**Data section:**

* * * * * * * * *

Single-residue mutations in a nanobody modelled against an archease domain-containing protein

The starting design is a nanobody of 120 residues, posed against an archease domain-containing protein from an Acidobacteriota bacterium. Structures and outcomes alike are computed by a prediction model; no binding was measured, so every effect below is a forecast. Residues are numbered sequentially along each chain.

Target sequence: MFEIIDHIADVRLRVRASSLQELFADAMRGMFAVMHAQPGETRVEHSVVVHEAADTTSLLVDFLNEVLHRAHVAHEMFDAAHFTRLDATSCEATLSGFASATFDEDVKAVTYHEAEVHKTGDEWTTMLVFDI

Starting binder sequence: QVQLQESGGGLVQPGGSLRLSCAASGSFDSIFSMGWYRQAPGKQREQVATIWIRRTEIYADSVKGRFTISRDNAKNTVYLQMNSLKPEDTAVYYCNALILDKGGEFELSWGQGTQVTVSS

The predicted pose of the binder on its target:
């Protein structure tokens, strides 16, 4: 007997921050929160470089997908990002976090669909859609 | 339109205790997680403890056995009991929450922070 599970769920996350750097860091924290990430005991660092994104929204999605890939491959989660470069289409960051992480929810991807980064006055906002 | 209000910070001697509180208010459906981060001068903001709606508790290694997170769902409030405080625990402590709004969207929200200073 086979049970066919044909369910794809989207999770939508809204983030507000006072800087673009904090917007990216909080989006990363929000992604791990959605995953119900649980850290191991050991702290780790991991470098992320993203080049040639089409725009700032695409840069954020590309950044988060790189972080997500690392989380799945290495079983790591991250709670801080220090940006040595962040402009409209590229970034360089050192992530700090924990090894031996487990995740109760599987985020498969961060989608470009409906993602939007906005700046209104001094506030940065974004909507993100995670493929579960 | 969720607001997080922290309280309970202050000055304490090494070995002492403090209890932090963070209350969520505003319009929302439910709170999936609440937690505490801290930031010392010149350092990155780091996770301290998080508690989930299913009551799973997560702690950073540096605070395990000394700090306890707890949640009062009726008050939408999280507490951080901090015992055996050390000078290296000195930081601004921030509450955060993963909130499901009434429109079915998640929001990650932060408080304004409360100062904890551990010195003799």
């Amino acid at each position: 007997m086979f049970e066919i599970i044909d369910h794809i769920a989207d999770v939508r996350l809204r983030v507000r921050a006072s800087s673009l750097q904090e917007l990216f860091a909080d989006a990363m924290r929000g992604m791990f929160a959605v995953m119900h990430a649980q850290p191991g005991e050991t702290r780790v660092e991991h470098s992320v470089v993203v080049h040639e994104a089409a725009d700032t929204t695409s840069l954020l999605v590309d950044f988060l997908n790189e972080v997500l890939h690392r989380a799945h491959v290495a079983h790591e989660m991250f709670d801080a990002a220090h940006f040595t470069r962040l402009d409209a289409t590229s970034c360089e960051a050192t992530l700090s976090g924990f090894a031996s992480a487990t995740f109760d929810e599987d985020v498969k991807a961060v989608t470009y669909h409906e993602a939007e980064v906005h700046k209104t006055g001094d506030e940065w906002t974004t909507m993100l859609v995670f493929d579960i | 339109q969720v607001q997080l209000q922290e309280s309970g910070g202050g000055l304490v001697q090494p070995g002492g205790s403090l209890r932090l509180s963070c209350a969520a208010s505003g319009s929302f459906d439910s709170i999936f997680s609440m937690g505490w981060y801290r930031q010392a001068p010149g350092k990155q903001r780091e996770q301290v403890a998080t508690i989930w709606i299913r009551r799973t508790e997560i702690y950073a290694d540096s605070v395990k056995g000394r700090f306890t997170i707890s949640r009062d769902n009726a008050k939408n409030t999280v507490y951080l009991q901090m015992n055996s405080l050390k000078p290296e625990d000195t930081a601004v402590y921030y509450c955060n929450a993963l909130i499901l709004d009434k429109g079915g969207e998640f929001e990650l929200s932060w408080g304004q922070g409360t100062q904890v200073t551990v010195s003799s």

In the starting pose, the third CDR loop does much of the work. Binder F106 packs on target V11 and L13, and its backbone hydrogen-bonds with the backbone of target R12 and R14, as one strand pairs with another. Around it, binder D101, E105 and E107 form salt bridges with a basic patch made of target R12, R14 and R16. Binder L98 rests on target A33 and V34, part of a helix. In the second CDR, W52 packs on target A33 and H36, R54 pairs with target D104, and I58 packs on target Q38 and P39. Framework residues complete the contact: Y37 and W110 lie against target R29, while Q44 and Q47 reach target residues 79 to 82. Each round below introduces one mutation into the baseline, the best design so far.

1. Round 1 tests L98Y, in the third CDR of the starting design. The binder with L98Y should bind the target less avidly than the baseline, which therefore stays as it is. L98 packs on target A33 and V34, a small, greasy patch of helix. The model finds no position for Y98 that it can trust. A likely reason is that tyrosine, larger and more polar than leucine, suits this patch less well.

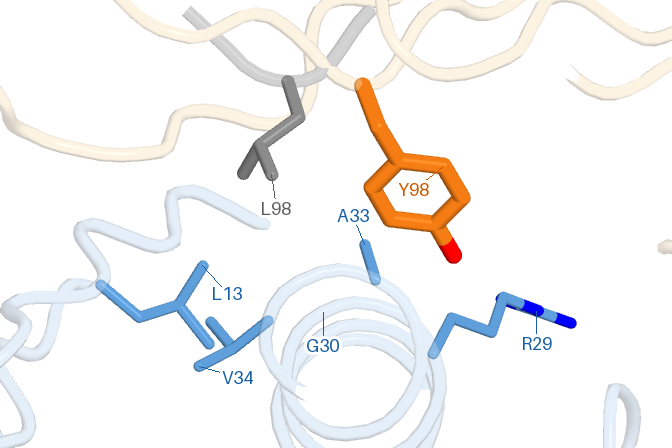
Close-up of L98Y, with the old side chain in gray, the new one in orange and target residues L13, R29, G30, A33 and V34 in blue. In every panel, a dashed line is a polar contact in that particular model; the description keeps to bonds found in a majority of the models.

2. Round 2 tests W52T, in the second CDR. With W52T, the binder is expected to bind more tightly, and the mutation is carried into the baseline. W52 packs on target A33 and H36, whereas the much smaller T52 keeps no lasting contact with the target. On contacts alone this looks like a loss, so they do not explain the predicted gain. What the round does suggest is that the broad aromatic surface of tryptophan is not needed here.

* * * * * * * * *

**Exercise:** Go through the material and copy each line in which the word "that" occurs.

**Your response:**
1. Round 1 tests L98Y, in the third CDR of the starting design. The binder with L98Y should bind the target less avidly than the baseline, which therefore stays as it is. L98 packs on target A33 and V34, a small, greasy patch of helix. The model finds no position for Y98 that it can trust. A likely reason is that tyrosine, larger and more polar than leucine, suits this patch less well.
Close-up of L98Y, with the old side chain in gray, the new one in orange and target residues L13, R29, G30, A33 and V34 in blue. In every panel, a dashed line is a polar contact in that particular model; the description keeps to bonds found in a majority of the models.
2. Round 2 tests W52T, in the second CDR. With W52T, the binder is expected to bind more tightly, and the mutation is carried into the baseline. W52 packs on target A33 and H36, whereas the much smaller T52 keeps no lasting contact with the target. On contacts alone this looks like a loss, so they do not explain the predicted gain. What the round does suggest is that the broad aromatic surface of tryptophan is not needed here.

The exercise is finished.